Of course, the meaning attached to products changes over time and, in the era of social media, quite rapidly. Red meat was long seen as a symbol of power and wealth, but Luomala notes that the symbolism is now shifting, especially among young consumers. 

– Few people these days would dare to post a picture of an imported Argentinean steak on social media. 

"Choosing organic can also send social signals. If you know someone who buys organic, you might assume that they earn well and are intelligent – they are not selfish but considerate of others."
Professor Harri Luomala

Promoting well-being through eating – the responsibility of the individual or society? 

Rising food prices are evident in many consumers' grocery bills and kitchens. When prices are high, healthy food may be left unpurchased or replaced with unhealthy alternatives. According to Luomala, there is a risk that when prices rise, unhealthy eating increases. For example, in the United States, low-income consumers find it challenging to make healthy dietary choices partly due to economic factors. Unhealthy food is not only cheaper but it is also often available on special offers. 

– It should not be solely up to consumers. Authorities, food producers, and retailers should also consider ways to support healthy eating. Should we have a sugar tax or vegetable and fruit subsidies? We need traditional discussions about rewards and punishments, says Luomala. 
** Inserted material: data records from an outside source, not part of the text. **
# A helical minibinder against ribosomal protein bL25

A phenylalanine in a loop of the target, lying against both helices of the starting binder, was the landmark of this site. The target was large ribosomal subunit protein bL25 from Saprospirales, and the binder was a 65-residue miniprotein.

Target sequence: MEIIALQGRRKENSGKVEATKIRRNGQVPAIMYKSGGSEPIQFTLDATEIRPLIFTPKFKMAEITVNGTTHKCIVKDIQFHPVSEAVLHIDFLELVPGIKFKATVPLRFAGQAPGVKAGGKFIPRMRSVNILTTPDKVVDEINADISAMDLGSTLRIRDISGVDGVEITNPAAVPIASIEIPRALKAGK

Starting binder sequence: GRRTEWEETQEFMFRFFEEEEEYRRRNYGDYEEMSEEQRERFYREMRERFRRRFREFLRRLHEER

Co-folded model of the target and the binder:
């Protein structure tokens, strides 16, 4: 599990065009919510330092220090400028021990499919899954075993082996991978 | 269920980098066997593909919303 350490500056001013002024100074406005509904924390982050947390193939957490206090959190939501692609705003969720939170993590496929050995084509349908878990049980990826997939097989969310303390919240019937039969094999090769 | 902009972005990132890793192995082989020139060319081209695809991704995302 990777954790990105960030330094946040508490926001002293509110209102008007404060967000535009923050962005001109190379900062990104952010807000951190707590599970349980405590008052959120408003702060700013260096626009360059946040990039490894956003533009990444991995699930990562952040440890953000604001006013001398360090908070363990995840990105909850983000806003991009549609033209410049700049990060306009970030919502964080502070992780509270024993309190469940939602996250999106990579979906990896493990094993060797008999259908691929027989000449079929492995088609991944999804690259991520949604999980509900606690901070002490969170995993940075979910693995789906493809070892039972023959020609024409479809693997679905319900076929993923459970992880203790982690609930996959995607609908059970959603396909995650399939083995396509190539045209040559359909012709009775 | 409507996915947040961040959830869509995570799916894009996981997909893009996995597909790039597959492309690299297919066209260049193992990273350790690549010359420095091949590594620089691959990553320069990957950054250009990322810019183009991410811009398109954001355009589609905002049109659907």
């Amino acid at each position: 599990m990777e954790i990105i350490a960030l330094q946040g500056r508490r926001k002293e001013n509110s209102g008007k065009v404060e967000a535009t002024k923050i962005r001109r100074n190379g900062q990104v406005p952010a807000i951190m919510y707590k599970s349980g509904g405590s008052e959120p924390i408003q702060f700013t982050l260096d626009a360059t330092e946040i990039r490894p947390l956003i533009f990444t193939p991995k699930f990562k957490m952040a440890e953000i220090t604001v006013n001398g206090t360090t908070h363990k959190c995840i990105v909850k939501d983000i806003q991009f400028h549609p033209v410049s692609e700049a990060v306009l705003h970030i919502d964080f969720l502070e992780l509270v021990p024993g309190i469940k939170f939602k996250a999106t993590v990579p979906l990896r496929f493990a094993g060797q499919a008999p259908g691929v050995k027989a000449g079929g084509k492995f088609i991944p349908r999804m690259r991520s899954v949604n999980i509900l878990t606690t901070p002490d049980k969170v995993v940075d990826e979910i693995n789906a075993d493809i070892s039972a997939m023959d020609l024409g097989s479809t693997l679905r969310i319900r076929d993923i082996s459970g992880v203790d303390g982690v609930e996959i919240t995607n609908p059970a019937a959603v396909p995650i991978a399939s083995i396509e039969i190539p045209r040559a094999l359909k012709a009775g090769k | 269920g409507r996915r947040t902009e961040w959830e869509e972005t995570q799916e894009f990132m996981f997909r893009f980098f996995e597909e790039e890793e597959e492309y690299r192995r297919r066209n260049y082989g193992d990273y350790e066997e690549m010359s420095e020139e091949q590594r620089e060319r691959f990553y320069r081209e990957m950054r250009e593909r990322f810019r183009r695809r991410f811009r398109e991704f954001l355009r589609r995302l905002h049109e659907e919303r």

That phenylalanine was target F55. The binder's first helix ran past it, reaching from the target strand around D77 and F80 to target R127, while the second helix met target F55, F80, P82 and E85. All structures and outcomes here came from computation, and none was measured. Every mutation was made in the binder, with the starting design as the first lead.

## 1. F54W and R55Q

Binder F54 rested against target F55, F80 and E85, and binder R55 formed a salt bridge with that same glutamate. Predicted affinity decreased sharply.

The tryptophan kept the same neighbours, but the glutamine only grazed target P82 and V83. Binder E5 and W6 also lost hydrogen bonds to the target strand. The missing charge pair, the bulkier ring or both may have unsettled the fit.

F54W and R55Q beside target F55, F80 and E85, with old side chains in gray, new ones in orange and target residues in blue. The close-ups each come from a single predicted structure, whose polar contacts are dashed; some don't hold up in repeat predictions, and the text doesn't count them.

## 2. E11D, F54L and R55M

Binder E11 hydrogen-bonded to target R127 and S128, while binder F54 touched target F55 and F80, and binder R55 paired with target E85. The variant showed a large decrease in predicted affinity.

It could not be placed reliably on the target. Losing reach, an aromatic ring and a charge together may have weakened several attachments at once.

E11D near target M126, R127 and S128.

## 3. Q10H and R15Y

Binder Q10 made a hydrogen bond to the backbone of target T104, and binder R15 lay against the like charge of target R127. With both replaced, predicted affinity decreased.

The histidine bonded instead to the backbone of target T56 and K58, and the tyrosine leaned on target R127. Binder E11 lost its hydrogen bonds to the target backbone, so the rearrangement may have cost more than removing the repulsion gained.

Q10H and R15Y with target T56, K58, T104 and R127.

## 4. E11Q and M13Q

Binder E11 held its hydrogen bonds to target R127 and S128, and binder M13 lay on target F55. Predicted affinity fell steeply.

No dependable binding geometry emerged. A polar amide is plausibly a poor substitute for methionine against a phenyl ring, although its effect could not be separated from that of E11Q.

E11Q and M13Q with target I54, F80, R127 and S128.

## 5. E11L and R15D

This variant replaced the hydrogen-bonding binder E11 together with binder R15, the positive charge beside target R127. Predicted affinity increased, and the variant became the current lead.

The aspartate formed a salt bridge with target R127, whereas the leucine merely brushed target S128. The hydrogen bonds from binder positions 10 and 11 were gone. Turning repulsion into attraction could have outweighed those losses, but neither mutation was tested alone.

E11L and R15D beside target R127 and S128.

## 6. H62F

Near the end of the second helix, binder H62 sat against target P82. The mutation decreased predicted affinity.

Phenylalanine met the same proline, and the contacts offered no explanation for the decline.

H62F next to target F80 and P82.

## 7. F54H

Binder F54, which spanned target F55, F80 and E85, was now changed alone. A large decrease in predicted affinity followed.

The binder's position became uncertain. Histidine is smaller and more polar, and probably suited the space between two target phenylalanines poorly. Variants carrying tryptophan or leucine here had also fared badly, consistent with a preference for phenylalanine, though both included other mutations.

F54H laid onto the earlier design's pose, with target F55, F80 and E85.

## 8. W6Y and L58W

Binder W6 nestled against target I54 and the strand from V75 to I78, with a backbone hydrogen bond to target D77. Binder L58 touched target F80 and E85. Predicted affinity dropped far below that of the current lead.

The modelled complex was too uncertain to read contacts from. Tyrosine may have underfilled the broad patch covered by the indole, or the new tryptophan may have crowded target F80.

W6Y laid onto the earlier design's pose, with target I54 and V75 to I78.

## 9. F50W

Preparation is the key to making healthier choices in the store 

The study's results show that when well-being goals are activated in the store, consumers tend to purchase healthier options. They find their way towards areas in the store where healthier options are available, such as the fruit and vegetable section. At the same time, sales of yoghurt, vegetables, and products labelled as heart-healthy increase.
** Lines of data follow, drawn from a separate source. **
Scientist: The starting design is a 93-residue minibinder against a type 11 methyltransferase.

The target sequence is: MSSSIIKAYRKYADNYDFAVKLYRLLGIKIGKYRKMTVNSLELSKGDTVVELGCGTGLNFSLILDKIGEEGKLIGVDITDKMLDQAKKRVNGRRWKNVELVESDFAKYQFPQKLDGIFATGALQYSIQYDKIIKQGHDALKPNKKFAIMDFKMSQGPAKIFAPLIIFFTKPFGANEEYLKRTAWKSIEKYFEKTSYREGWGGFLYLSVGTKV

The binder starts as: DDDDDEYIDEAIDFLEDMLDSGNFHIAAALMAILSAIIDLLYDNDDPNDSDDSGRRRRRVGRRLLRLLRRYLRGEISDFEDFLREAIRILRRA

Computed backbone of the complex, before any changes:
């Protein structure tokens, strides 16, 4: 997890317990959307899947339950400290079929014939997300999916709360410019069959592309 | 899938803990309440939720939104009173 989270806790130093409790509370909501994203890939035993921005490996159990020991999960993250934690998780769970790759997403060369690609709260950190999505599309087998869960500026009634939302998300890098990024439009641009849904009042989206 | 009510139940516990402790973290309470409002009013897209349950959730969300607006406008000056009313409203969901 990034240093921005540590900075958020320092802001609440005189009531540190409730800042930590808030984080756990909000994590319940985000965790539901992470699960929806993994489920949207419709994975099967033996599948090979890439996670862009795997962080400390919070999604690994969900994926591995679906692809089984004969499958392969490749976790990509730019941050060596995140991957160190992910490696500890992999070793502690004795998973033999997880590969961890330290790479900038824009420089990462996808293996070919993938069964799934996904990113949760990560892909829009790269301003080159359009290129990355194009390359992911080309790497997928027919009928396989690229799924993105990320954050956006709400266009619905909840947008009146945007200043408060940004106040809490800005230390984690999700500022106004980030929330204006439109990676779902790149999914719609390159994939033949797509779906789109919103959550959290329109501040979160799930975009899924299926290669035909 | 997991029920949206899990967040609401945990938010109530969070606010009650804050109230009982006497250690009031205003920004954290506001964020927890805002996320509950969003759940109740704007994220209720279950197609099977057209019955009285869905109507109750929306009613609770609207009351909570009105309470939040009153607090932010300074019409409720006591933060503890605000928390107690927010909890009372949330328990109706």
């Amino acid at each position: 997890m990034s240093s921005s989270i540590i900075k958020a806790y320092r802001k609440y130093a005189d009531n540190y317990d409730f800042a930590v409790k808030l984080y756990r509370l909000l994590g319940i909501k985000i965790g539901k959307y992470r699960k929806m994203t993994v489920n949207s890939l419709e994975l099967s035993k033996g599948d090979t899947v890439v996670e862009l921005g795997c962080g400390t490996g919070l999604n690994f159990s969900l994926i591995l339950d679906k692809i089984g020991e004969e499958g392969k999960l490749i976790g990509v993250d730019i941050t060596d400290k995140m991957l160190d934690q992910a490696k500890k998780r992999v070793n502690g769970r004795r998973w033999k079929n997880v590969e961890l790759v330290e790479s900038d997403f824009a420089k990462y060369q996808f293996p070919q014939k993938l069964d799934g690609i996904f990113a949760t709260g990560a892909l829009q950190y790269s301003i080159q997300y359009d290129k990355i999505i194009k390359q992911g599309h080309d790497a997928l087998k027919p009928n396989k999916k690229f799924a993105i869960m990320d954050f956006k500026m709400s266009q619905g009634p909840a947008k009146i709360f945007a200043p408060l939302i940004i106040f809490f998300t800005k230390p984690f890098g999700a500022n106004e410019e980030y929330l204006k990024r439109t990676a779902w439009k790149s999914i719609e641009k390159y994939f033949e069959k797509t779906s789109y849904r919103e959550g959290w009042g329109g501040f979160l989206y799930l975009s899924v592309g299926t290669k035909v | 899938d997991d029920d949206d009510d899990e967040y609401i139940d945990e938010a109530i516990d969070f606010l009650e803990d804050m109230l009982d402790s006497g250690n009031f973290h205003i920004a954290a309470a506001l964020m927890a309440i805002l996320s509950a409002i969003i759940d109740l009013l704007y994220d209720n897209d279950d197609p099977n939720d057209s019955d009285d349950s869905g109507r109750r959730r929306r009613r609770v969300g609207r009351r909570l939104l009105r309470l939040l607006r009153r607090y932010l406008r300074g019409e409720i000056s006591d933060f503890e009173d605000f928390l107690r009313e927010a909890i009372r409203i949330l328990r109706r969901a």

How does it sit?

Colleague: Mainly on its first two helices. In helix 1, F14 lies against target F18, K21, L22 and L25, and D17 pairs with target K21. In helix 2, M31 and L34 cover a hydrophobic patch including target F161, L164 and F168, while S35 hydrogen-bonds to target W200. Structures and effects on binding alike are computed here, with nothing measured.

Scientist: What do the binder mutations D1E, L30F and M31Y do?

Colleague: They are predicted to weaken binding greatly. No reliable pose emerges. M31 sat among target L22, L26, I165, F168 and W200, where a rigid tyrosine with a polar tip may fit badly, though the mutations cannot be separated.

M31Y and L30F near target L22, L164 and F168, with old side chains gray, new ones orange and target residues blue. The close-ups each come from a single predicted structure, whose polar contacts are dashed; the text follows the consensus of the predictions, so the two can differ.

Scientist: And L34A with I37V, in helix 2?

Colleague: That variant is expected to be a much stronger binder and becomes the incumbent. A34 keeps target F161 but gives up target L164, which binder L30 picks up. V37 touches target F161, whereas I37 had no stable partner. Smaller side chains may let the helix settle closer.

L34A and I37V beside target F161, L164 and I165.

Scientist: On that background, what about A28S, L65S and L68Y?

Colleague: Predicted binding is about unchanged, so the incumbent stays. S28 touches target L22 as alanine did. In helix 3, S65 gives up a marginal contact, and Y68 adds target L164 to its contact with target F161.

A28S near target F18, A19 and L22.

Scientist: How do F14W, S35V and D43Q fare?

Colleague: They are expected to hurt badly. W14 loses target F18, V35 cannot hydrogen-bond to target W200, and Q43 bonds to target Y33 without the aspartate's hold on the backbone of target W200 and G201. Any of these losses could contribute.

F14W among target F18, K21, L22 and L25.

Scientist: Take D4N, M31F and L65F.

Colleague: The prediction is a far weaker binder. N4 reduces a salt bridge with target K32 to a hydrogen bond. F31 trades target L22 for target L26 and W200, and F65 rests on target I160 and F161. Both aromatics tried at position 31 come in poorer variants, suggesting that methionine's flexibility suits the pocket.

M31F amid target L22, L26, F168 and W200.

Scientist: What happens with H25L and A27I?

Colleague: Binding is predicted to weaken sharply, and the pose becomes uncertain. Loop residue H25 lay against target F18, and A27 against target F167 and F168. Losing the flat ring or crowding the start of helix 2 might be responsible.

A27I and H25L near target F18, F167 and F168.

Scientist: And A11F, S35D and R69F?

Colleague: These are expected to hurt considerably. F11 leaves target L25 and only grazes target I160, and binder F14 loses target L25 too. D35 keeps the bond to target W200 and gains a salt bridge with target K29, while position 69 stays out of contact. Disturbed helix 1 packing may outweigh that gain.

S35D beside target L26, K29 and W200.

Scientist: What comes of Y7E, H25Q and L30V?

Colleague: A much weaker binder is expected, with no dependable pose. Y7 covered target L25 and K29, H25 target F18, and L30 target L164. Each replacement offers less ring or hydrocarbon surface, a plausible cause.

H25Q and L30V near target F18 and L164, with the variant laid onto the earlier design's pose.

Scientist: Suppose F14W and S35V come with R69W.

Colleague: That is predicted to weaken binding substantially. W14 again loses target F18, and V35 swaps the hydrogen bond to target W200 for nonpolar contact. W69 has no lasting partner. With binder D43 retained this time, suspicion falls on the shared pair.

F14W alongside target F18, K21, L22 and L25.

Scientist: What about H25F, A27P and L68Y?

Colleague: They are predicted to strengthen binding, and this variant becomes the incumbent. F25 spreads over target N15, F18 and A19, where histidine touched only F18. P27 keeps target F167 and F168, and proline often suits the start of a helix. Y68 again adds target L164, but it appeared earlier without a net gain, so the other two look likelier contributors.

– When well-being goals are activated, sweets initially appear attractive, but interestingly, indulging in them can be prevented. This is perhaps because the reward system in the brain is satisfied by merely imagining eating them. Consequently, sales of indulgent foods like ice cream and ground beef may decrease, says Luomala. 

How can you make healthier choices in the grocery store? Harri Luomala offers some tips.

1. Do not go to the store hungry; have a tryptophan-rich snack, such as a milk-based shake or nuts, beforehand.
2. Write a shopping list and stick to it.
3. Avoid danger zones like the bakery section and the candy aisles.
4. Just before going to the store, imagine enjoying a treat vividly and in detail to satisfy multiple senses.